A Halloween movie--not terrible if you actually watch it on that Holiday, with a few drinks, as you do other things. Not an amazing or terribly original film. Smooth and seamless special FX. Forrest Whitaker does a very fine job...with what he is given screenplay-(and direction)wise. Just don't expect to be amazed by the plot and execution. No one who worked on this project should be shattered if some viewers notice that it was done for the money. Nothing wrong with that. Entertainment.
Not the best out there, but worth watching...

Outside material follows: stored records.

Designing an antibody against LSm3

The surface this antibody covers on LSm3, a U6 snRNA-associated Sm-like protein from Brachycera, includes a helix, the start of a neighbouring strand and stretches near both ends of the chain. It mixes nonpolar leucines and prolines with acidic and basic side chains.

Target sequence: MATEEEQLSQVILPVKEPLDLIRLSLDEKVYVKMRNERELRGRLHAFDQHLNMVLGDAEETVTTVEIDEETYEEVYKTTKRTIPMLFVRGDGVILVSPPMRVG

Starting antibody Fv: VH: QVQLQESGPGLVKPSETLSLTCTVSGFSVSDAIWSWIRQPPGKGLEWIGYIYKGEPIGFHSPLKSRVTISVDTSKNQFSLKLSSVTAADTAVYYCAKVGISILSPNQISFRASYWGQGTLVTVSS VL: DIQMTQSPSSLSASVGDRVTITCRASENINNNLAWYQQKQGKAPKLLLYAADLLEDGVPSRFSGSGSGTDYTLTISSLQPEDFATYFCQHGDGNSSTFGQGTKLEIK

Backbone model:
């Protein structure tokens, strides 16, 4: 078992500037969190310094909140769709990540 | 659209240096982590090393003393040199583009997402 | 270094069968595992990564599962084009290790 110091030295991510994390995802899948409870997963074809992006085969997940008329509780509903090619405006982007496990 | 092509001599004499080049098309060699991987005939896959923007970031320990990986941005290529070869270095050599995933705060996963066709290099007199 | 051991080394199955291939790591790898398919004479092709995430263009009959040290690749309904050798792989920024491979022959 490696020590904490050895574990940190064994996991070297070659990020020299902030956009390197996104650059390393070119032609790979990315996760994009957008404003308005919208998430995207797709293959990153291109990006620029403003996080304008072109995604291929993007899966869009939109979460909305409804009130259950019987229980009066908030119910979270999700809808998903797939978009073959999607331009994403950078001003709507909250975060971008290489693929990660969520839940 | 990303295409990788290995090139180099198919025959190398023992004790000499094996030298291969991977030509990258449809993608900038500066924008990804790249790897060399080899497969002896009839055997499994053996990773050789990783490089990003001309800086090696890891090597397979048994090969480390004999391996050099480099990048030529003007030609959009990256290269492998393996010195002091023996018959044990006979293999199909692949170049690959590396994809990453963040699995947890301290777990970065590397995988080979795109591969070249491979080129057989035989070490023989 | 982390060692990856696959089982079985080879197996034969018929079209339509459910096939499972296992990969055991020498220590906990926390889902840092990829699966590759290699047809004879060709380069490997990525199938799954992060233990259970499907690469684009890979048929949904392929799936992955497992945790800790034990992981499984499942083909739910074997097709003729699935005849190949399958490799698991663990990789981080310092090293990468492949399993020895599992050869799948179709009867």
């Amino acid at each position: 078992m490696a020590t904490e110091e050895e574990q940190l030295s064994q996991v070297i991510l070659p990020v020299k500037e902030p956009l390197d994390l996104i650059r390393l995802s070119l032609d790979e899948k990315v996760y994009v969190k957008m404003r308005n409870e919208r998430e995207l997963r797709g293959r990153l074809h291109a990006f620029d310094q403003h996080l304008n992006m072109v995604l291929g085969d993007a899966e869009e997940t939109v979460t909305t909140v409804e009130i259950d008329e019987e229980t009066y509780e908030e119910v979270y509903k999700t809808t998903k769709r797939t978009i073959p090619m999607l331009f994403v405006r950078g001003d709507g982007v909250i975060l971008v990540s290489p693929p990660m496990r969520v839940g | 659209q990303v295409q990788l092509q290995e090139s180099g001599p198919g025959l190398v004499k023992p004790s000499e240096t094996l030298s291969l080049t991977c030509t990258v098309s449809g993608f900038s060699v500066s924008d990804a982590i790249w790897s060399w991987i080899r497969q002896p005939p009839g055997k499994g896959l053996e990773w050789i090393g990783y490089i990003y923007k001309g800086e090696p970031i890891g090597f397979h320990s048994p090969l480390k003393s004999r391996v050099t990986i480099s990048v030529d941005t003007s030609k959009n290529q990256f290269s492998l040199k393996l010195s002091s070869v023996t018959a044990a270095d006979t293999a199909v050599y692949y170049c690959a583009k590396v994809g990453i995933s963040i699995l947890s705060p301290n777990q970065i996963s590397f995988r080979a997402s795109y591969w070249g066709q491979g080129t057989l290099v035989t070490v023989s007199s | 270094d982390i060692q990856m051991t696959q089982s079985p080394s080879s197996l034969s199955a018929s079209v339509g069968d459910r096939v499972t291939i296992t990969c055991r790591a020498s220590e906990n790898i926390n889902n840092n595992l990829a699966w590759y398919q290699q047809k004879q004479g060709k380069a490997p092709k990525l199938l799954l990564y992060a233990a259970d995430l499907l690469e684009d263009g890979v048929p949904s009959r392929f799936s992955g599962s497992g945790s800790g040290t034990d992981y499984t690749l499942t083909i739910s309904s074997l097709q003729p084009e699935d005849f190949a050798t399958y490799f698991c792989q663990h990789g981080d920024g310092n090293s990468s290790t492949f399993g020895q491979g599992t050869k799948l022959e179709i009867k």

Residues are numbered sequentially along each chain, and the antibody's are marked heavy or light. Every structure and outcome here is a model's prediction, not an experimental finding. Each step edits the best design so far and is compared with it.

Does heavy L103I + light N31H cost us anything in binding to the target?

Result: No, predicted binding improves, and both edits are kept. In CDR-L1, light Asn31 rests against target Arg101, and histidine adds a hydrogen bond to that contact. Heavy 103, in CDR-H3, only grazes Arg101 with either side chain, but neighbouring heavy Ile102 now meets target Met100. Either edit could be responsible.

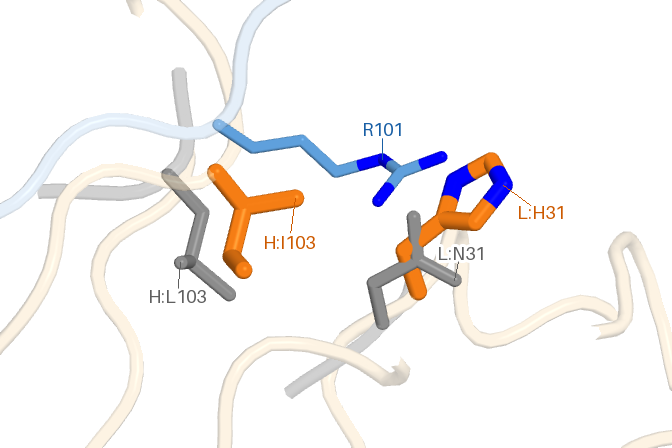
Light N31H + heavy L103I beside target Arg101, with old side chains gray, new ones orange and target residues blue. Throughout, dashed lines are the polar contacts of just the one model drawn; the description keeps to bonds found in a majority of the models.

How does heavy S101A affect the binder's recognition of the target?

Maybe it is the string of terrible horror flicks I have seen lately, but I actually liked this movie. Most of the stuff of late has been plagued with low budget effects, completely incompetent acting, and lines that made you cringe. I don't know why so many hated this film, because the acting was good, story was decent, and effects OK. It may not be a blockbuster, but it was definitely worth watching once you have seen all of the other big name movies. PS: My wife felt there were too many characters so it was hard to keep up with them all.